“殿下。”她微微晃了一下,仿佛不胜酒力,抬手轻按额角:“末将…有些晕眩,恐是旧伤未愈,又贪了杯中之物。请殿下恕罪,容末将先行告退。”
刘濯正被一群阿谀奉承的官员围着,红光满面地接受赞美。
闻声转头,见陆小北脸色苍白:“快!来人!”刘濯立刻吩咐:“用本王的轿子送陆校尉回府!林院判,你随行照看!”
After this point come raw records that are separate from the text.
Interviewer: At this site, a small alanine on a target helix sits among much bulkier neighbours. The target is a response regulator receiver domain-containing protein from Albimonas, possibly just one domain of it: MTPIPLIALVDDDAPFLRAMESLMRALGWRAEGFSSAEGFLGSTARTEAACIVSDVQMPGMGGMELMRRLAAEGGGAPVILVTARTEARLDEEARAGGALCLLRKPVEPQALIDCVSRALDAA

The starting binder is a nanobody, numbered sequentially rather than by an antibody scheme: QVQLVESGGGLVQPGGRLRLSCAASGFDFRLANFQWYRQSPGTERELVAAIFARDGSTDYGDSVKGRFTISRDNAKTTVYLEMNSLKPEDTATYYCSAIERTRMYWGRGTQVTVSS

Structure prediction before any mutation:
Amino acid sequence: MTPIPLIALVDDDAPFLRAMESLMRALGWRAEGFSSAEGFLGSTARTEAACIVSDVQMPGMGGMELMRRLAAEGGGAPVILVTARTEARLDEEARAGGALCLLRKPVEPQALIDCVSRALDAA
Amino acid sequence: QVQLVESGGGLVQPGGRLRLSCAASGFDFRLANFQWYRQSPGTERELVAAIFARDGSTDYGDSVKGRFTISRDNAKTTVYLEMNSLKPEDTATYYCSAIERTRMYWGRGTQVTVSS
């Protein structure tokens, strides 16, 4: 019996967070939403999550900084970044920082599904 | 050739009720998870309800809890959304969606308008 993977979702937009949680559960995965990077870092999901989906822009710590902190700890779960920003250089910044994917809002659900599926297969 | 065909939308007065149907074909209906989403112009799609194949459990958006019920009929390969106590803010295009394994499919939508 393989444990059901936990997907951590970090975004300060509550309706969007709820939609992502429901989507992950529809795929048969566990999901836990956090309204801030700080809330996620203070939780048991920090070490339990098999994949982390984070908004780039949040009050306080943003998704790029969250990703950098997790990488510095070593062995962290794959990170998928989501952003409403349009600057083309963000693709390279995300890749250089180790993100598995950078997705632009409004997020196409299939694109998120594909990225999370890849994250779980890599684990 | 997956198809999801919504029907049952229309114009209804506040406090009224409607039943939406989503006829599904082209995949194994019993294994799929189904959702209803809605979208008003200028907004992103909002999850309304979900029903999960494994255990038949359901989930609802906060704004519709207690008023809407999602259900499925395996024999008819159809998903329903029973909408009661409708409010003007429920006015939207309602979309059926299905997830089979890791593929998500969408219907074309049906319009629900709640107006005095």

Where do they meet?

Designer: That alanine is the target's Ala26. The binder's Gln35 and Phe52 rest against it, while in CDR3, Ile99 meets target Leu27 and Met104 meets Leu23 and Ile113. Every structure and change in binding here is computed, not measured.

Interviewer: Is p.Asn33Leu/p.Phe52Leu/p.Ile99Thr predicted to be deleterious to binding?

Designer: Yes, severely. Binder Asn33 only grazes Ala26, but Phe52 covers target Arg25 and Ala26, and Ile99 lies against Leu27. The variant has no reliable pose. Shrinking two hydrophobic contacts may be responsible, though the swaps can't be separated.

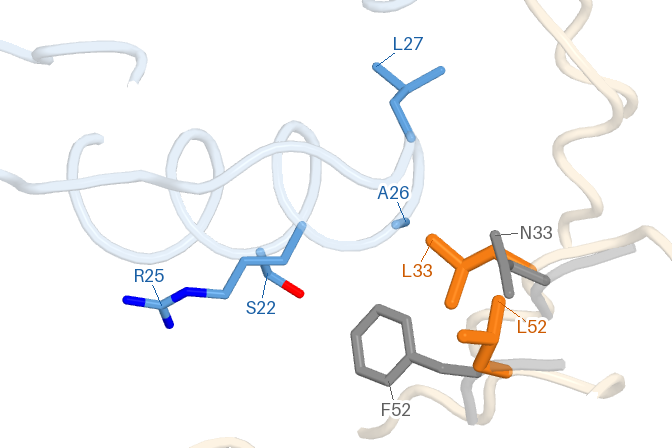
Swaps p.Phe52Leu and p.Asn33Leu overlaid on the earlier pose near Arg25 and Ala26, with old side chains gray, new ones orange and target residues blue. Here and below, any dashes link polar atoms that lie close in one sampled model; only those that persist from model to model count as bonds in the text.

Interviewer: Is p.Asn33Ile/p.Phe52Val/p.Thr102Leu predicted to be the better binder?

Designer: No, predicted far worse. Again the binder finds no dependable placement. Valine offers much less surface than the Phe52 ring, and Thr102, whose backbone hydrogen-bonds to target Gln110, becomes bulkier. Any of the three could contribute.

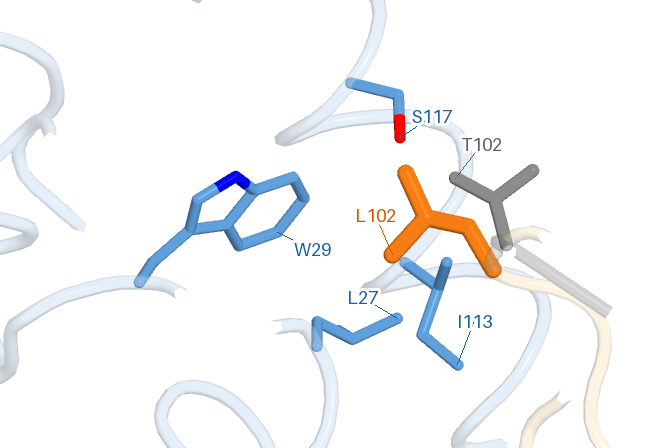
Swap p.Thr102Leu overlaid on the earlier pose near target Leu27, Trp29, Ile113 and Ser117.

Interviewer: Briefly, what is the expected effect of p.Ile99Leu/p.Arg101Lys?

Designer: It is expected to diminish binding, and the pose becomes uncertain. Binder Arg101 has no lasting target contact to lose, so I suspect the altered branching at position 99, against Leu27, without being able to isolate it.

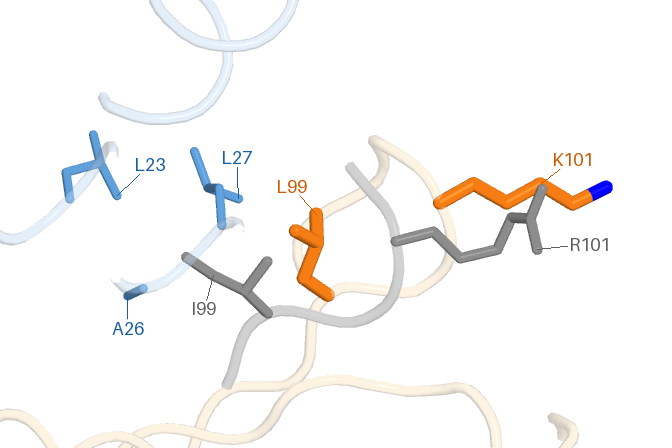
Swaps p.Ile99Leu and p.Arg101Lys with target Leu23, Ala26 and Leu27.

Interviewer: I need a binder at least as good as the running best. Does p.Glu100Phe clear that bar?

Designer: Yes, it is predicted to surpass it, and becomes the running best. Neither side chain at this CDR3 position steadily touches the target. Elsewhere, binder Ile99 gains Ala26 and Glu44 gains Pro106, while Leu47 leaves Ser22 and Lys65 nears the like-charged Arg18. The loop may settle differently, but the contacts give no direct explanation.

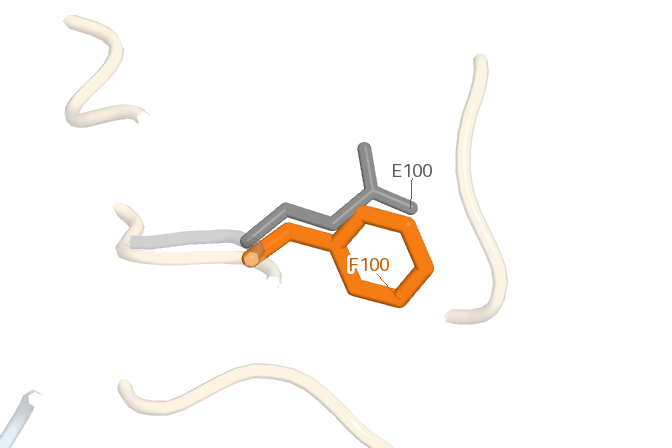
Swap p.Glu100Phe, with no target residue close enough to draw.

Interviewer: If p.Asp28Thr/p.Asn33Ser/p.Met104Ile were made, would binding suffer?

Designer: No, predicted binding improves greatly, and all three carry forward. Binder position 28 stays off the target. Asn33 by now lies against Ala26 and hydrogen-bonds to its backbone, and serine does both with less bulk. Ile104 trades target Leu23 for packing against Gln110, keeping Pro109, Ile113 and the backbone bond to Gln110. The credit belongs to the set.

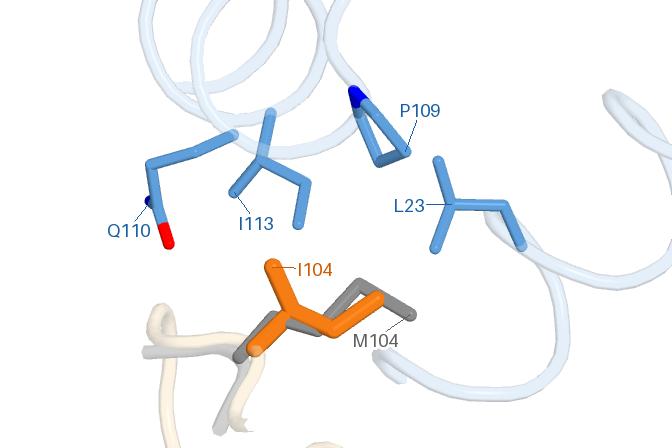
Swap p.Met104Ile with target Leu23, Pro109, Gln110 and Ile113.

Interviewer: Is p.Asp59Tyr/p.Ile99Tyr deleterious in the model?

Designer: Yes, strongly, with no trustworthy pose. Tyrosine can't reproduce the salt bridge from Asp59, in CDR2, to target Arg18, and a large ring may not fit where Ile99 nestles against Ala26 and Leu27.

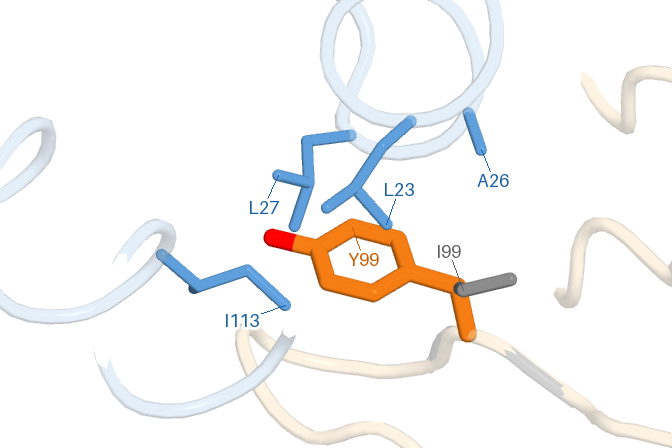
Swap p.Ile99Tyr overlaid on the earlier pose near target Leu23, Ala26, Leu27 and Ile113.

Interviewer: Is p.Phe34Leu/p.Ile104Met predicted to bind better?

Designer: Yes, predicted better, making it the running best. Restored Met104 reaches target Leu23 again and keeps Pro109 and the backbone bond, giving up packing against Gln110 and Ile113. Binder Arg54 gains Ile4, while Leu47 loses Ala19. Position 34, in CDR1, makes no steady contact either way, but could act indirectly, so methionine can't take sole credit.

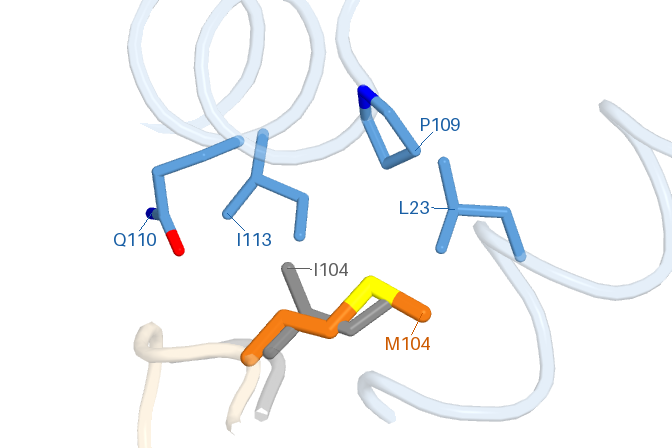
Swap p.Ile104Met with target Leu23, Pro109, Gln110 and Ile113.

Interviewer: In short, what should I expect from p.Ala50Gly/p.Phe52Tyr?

目光扫过小北受伤的肩头,又补充道:“开本王私库,取那支百年老山参,给陆校尉补身!”
“谢殿下。”
小北垂首,任由两名内侍小心翼翼搀扶住她未受伤的左臂。
脚步虚浮,身体大半重量倚在旁人身上,每一步都走得艰难,好像真是不胜酒力,醉成一滩烂泥。
轿子在寂静的新府门前落下。
府邸是临时拨付的,不大,清冷。
内侍将“人事不省”的陆小北扶进内室卧榻。
林之蕃搭脉片刻,眉头微蹙,脉象沉涩,气血两亏是真。
但这“醉意”
他不动声色地开了张温补安神的方子,又叮嘱了侍立一旁的王五几句,便离开了。
房门一关,室内陷入沉寂。
榻上的人倏然睁眼,眸中哪里还有半分醉意?
只剩急迫。时间不多了!庆功宴是李章放松警惕的最佳时机!
猛地坐起,动作牵扯到肩胛伤口。蹙眉,额角瞬间渗出冷汗。